In the United States, where the Altima was unveiled at the New York motor show by Nissan CEO Carlos Ghosn last week, the current Altima has been bridesmaid to the Camry as America’s largest-selling sedan.
Nissan has been without a mid-size contender in Australia for more than a decade, after swinging and missing with entrants such as the Bluebird and locally made Pintara.
The fifth-generation Altima promises a new beginning, with a new American-engineered body, choice of 136kW 2.5-litre four-cylinder and 201kW 3.5-litre V6 engines, and, reportedly, a hybrid version as well.
The Altima will make its Australian debut on the race track months in advance of the showroom car, with Melbourne-based Kelly Racing cladding a generic V8 Supercar of the Future race platform with Altima panels and equipping it with a race-modified Nissan V8 adopted from light trucks such as the US-made Titan and new-generation Patrol.
Unlike the front-drive road car with its continuously variable transmission, the race car will drive the rear wheels through the same transaxle gearbox as used by its Holden Commodore and Ford Falcon rivals next year.

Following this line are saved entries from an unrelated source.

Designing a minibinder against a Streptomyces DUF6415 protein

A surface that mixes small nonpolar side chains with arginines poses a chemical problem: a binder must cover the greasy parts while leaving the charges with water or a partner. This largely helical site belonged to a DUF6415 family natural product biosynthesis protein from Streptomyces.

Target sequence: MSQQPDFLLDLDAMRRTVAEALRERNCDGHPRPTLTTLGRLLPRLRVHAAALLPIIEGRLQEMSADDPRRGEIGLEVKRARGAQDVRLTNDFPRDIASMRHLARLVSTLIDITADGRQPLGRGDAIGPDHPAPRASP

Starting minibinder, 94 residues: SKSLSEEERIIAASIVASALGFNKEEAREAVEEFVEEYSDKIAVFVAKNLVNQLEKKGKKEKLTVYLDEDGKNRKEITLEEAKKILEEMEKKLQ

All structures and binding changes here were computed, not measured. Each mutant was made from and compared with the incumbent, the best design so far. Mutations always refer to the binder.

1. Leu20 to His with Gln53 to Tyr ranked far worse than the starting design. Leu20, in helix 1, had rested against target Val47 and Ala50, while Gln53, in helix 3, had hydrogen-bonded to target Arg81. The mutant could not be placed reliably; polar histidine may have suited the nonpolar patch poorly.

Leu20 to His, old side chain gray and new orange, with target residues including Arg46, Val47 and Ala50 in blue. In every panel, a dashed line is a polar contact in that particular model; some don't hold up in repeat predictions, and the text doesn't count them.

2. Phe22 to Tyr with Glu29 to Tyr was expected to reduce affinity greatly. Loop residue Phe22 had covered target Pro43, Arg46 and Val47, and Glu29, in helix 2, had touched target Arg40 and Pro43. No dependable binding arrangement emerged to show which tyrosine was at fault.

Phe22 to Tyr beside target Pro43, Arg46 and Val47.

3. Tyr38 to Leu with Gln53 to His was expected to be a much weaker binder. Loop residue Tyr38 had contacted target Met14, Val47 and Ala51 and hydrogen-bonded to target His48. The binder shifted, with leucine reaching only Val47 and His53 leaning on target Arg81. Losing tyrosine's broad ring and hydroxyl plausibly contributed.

The road-going American-made four-cylinder model is said to use 7.6 litres of petrol per 100km – 0.2L/100km less than the newly released 2.5-litre Camry in Australia – while the V6 is claimed to use 9.4L/100km, compared with the soon-to-be-superseded Toyota Aurion’s 9.9L/100km.
As GoAuto reported last month, Nissan Australia is weighing up its sourcing options for the Altima, looking at the US – which will produce cars for 45 markets at its factories at Smyrna, Tennessee, and Canton, Mississippi – and potentially Japan and Thailand, which make the current Maxima.
New Nissan Australia CEO Bill Peffer said the Altima would be a strategic boost to Nissan’s ever-improving passenger car line-up and would offer a compelling alternative to the familiar products in the segment.
“Altima will also raise the bar in motorsport as Nissan’s entry in the 2013 V8 Supercar championship, where it will introduce modern-generation sedan styling and technology,” he said.
Nissan says it aimed for a “class-above” look and feel for the new Altima, inside and out.
It promises a premium look and feel, with extensive use of upscale, soft-touch materials and “craftsman-like attention to detail”.
Among those details are seats that Nissan claims use “neutral posture” seat development research from the National Aeronautics and Space Administration (NASA), to improvement comfort in long-distance driving.